The Israeli military said its forces had split the Gaza Strip in two after a night of heavy airstrikes, a move that Israel said would make it more difficult for Hamas to control the enclave.
Israeli officials made the announcement after two Israeli columns surrounded Gaza City, which is densely populated and in the northern half of the Gaza Strip, effectively cutting it off from the south. Israeli officials have described the city as a Hamas stronghold.
"Essentially today there is a northern Gaza and a southern Gaza," Rear Adm. Daniel Hagari, the Israeli military's chief spokesperson, said in a late-night briefing Sunday. Despite the claim, Israeli leaders have not talked about partitioning Gaza or maintaining control over the territory, which its forces vacated in 2005.

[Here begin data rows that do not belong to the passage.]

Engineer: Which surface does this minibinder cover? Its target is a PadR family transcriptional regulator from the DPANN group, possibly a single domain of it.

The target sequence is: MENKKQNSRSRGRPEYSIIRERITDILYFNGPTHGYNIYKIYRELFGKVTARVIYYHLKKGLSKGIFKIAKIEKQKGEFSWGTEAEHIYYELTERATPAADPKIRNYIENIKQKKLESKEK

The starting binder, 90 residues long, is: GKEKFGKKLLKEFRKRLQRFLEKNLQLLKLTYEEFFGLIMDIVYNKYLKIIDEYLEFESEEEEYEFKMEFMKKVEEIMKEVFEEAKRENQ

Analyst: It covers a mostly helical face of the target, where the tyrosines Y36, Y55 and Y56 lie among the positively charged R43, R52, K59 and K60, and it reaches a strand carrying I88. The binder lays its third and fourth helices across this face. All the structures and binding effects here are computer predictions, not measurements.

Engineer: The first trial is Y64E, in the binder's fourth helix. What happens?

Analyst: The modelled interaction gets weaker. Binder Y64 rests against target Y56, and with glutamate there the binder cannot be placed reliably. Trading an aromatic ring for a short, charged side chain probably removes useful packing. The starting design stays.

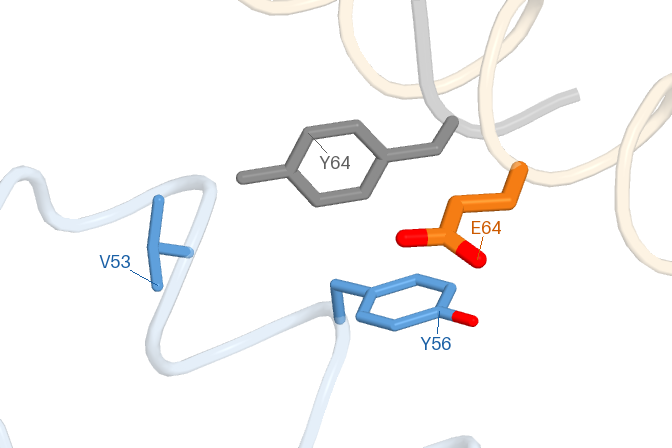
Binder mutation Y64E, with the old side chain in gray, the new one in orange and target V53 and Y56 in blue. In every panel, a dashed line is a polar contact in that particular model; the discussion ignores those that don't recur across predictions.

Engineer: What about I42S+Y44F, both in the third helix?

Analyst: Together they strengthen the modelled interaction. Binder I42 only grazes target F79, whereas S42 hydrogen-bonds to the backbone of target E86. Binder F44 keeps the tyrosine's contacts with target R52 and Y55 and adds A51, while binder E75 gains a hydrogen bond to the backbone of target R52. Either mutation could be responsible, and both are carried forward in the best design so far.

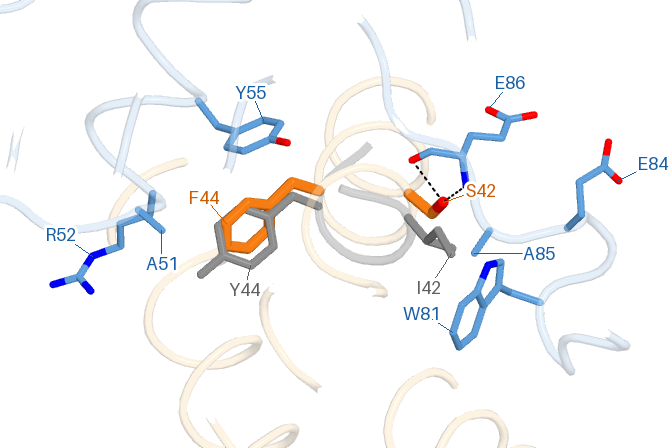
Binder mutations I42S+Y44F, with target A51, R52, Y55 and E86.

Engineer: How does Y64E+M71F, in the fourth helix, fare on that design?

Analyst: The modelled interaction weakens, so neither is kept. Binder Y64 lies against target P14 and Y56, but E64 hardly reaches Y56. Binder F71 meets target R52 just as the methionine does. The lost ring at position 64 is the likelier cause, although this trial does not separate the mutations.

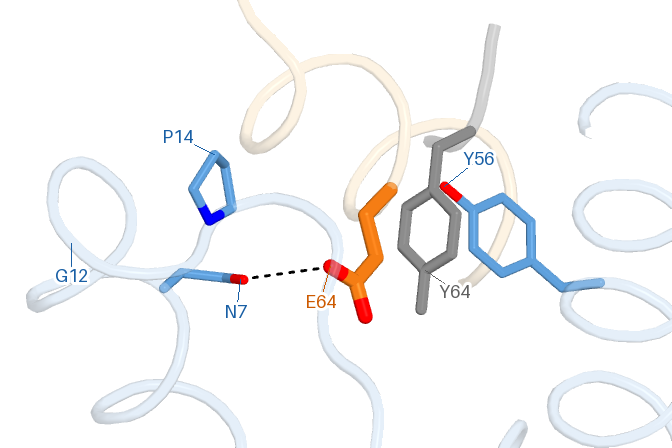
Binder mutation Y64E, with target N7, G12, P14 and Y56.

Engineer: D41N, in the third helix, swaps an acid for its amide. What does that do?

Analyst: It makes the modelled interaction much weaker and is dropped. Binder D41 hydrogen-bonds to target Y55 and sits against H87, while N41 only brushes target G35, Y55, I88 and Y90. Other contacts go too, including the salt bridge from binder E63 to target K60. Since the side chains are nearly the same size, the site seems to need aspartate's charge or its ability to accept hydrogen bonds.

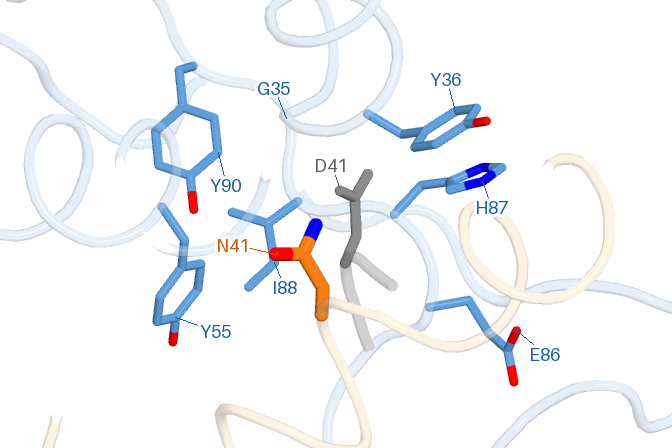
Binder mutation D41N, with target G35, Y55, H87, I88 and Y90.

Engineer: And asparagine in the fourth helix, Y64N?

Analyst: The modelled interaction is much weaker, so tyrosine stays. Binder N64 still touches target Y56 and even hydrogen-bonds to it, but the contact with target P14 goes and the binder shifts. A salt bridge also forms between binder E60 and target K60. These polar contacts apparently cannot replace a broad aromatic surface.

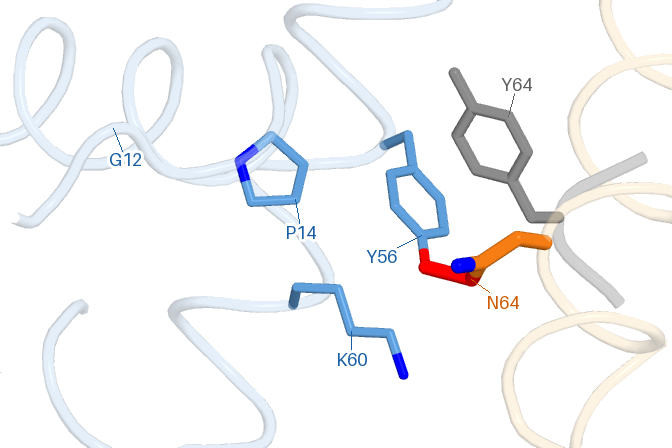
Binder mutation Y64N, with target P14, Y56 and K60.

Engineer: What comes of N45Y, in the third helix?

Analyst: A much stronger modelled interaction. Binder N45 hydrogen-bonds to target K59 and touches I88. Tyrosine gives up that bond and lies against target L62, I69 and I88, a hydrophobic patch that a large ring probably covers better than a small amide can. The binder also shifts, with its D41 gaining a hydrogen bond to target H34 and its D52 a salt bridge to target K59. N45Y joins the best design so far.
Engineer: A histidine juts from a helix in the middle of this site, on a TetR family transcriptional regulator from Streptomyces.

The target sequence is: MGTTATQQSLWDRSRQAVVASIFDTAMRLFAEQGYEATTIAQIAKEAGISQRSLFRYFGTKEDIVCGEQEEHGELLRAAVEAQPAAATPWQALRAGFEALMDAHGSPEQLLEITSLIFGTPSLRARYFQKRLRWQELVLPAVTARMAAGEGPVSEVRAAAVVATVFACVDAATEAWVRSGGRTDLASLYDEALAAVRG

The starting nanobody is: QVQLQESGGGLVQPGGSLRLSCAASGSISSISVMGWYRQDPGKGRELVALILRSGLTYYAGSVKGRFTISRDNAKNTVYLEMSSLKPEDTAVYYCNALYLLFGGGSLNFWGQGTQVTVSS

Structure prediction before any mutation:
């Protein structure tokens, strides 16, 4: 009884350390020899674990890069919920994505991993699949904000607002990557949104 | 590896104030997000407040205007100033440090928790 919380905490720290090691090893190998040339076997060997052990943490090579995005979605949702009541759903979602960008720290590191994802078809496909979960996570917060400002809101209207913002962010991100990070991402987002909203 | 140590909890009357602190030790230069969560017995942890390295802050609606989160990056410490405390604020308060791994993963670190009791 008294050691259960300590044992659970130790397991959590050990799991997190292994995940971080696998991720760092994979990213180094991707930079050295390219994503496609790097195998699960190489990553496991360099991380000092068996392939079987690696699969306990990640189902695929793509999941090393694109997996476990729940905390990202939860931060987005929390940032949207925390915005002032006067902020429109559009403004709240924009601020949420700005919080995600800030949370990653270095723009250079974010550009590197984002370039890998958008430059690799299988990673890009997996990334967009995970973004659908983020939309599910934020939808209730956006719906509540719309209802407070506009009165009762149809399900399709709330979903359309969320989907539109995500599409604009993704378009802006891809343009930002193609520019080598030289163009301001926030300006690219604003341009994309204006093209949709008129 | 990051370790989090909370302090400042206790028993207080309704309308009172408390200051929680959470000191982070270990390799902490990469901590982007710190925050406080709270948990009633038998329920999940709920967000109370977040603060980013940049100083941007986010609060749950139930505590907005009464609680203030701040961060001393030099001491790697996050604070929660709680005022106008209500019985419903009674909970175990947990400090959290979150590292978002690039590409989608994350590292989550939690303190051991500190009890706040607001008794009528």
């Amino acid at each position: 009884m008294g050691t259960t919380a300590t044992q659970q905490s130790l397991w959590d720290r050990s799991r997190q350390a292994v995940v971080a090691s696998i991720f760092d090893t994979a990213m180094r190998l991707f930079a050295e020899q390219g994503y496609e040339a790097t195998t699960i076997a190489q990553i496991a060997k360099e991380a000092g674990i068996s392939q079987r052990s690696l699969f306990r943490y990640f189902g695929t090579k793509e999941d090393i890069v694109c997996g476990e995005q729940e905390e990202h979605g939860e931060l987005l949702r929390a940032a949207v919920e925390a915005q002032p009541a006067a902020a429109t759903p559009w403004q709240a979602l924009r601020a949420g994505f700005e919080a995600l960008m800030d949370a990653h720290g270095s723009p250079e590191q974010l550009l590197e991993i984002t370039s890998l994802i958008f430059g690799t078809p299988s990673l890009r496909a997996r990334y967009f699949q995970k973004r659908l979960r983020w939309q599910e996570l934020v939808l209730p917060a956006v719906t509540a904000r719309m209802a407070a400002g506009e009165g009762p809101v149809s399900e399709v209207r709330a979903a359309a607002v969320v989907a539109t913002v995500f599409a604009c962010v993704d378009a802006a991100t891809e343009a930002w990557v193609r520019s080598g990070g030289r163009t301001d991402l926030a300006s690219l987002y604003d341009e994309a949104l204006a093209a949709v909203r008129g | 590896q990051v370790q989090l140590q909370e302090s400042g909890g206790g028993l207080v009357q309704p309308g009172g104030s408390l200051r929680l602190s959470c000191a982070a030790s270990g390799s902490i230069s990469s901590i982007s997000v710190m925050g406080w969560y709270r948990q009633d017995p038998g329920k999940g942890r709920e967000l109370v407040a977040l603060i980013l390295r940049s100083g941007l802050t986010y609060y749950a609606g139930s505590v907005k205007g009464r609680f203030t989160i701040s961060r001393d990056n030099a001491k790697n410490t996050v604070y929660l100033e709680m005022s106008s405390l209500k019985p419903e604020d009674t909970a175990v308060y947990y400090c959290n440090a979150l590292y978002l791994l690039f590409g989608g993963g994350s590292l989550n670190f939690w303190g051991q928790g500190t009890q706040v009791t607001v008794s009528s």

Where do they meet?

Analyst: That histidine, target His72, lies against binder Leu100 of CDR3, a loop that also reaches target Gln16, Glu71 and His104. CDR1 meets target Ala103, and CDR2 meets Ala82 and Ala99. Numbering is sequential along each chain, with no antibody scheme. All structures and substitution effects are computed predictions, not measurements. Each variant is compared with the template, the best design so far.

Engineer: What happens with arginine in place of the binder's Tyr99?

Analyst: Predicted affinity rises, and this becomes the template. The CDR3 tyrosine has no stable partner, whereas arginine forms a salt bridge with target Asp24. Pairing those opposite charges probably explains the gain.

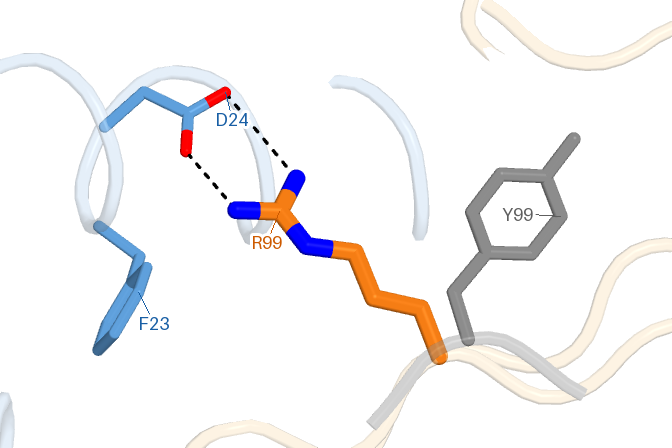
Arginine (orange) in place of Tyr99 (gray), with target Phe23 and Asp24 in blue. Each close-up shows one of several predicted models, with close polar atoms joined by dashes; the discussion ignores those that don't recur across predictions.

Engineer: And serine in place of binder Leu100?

The extent of the fighting was unclear because of a communications blackout in Gaza, the third since the start of the war nearly one month ago.
Israel said it had struck 450 targets overnight in Gaza, and Lt. Col. Richard Hecht, an Israeli military spokesperson, said Monday that Israeli infantry units were engaged in "close-quarters urban warfare." Hagari said Sunday night that Israeli troops were "carrying out a large attack on terrorist infrastructure both below and above ground."
More than 10,000 people have been killed in Gaza since Israel's bombardment began almost a month ago, according to the Gaza Health Ministry in the Hamas-run Gaza Strip. A Pentagon spokesperson, Brig. Gen. Patrick S. Ryder, said Monday that the United States assessed that the civilian toll was in "the thousands," but said he did not have a more precise estimate.
Addressing concerns that the war could spiral into a broader regional conflict, Secretary of State Antony Blinken visited Turkey on Monday in the final stop on a quick tour of the Middle East that included Tel Aviv, Israel, the West Bank and Baghdad.
Blinken has had less success in persuading Prime Minister Benjamin Netanyahu of Israel to agree to "humanitarian pauses" in the fighting.
During a meeting with Blinken in Tel Aviv on Friday, Netanyahu rebuffed the idea, insisting that Hamas first release the more than 200 hostages that it and other groups have been holding since Oct. 7, when Hamas gunmen killed more than 1,400 people in Israel.